Schematic picture of the setup described by the Hamiltonian (1). Two quantum dots with onsite energies ${\xi }_L$ and ${\xi }_R$ are coupled to each other with a tunneling amplitude $t_D$, and to electron reservoirs on the left and right with tunneling amplitudes $t_L$ and $t_R$, respectively. The electron reservoirs are normal-metal leads with chemical potentials ${\mu }_L$ and ${\mu }_R$, respectively. A phonon mode with frequency ${\Omega }_L$ (${\Omega }_R$) is coupled to the left (right) dot.

Figure 3

Current $I$ through the double dot system as a function of bias voltage $V$ for different values of electron-phonon coupling $g$ and symmetric level energies ${\tilde{\xi }}_L={\tilde{\xi }}_R$. The current decreases with increasing electron-phonon coupling. For a fixed (nonzero) value of the electron-phonon coupling, the current also decreases (in some regions) with increasing bias voltage. Parameters are given in the legend. Here and in the following figures, energies are in units of $\Omega$. Hence, the bias voltage $V$ is shown in units of $\Omega /e$ and the current $I$ in units of $(e/h)\Omega$.

Figure 4

Differential conductance $dI/dV$ for the same parameters as in Fig. 3. We clearly see the negative differential conductance.

Figure 5

Current $I$ through the double dot system as a function of bias voltage $V$ for different electron-phonon couplings $g$ and an asymmetric choice of level energies ${\tilde{\xi }}_L\ne {\tilde{\xi }}_R$. In comparison to Fig. 3, the current for a fixed electron-phonon coupling is now increasing with the bias. All parameters are given in the legend.

Figure 6

Here, we show the differential conductance for the same parameters as in Fig. 5. We clearly see the absence of a negative differential conductance.

Figure 7

The function $\mathcal{V}$ as a function of $V$ for ${\tilde{\xi }}_L={\tilde{\xi }}_R=1$ (black) and ${\tilde{\xi }}_L=1$, ${\tilde{\xi }}_R=2$ (blue).
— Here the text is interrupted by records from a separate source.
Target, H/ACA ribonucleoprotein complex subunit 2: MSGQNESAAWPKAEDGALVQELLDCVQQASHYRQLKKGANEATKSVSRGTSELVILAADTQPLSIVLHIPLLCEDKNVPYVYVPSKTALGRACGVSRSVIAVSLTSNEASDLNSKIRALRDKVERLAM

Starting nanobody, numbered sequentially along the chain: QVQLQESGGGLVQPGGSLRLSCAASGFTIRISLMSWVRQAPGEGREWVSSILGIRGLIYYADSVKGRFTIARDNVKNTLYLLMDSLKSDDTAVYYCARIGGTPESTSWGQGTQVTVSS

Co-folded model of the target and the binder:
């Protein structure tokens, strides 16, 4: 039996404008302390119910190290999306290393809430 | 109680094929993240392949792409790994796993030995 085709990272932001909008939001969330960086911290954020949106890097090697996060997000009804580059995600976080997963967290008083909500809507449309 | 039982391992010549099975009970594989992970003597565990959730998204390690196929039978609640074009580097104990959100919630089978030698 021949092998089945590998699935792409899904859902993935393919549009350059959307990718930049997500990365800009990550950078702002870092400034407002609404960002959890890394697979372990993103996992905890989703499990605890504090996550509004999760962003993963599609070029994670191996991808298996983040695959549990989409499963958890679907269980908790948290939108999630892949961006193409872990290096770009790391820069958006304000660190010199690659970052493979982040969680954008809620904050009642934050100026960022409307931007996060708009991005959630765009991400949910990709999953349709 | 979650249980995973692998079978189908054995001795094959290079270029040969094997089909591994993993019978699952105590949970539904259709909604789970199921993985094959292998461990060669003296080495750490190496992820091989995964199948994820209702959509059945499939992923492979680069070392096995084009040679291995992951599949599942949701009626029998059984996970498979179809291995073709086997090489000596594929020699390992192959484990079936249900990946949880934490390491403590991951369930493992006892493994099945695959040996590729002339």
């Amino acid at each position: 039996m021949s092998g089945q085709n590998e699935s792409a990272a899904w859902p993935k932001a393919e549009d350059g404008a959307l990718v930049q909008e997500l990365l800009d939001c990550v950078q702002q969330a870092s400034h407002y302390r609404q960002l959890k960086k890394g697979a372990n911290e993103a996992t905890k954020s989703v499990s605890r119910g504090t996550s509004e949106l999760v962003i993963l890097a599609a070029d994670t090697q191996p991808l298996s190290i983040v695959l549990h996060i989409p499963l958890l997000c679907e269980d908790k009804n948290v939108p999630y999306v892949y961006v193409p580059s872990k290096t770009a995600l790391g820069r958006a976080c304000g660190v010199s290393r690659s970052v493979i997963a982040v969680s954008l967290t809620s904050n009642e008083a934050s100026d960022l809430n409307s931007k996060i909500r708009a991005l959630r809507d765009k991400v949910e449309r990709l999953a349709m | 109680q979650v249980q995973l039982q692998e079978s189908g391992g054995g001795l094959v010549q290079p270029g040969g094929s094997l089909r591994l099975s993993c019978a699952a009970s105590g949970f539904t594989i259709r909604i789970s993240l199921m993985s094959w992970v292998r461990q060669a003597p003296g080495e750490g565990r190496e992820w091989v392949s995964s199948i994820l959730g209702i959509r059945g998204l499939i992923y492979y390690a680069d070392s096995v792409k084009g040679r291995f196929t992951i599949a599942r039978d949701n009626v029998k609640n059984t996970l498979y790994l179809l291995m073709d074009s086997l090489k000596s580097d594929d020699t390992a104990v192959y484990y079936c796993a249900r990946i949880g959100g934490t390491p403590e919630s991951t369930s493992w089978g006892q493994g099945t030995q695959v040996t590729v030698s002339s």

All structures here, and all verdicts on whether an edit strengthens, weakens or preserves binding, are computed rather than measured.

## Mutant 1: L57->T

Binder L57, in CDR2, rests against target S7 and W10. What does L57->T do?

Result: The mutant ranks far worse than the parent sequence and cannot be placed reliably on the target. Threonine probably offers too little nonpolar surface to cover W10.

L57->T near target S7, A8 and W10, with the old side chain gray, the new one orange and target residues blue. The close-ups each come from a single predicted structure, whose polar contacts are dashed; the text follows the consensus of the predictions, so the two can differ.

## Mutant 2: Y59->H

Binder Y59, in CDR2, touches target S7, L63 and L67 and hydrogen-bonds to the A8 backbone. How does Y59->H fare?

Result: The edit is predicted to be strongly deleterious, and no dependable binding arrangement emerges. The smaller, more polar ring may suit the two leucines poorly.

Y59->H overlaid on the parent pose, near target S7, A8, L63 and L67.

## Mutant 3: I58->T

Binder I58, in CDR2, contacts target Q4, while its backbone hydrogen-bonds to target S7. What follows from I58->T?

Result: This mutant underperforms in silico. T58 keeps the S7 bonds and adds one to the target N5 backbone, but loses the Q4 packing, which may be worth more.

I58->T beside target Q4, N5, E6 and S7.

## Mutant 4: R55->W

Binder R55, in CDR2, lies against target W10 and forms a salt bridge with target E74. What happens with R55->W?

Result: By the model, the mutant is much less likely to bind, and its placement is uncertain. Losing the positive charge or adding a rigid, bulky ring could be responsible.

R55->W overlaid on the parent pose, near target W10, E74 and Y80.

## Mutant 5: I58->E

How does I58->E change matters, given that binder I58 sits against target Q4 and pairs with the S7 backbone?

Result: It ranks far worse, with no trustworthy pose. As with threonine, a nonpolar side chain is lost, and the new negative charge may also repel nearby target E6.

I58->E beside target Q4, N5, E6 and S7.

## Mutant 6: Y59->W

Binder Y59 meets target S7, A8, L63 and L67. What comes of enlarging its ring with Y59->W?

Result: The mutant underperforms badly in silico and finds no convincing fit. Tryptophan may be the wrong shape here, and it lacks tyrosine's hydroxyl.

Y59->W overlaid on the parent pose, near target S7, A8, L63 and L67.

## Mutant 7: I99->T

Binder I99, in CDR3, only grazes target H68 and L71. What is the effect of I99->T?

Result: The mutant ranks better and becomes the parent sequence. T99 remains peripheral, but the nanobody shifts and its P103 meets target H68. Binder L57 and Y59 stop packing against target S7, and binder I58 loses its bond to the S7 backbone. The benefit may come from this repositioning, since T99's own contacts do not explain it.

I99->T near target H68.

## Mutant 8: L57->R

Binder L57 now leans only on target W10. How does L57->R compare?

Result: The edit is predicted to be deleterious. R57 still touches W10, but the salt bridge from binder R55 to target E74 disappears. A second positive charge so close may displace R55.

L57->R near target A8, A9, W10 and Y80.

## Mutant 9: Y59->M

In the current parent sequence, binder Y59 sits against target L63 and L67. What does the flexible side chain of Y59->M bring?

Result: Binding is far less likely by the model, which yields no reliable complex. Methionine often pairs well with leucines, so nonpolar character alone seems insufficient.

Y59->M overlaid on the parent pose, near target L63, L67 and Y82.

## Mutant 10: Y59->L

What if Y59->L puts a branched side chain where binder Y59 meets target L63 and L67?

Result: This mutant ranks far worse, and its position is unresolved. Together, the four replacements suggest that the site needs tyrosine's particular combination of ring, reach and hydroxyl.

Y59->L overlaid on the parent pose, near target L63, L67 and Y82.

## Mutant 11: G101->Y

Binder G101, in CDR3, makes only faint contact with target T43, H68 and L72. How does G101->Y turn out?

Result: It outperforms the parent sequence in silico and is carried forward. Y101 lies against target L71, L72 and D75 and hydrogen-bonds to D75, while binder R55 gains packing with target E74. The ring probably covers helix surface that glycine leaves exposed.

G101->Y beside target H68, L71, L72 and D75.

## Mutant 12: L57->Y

For ${\tilde{\xi }}_L={\tilde{\xi }}_R=1$, $\mathcal{V}$ decreases at every phonon sideband in contrast to the case ${\tilde{\xi }}_L=1$, ${\tilde{\xi }}_R=2$. In this case at every phonon sideband (the first one being at $V\approx 4$) $\mathcal{V}$ increases. (Note the blue curve is shifted to the left due to the asymmetry in the setup.)

Figure 8

Diagonal elements of the density matrix ${\rho }_{00}$ (black), ${\rho }_{LL}$ (blue), and ${\rho }_{RR}$ (red). In b) $g=0$ and level energies are chosen symmetrically. In (a) and (c), $g=0.8$ and level energies are chosen symmetric and asymmetric, respectively. Here, $t_D=0.4$ and ${\tilde{\xi }}_L=1$.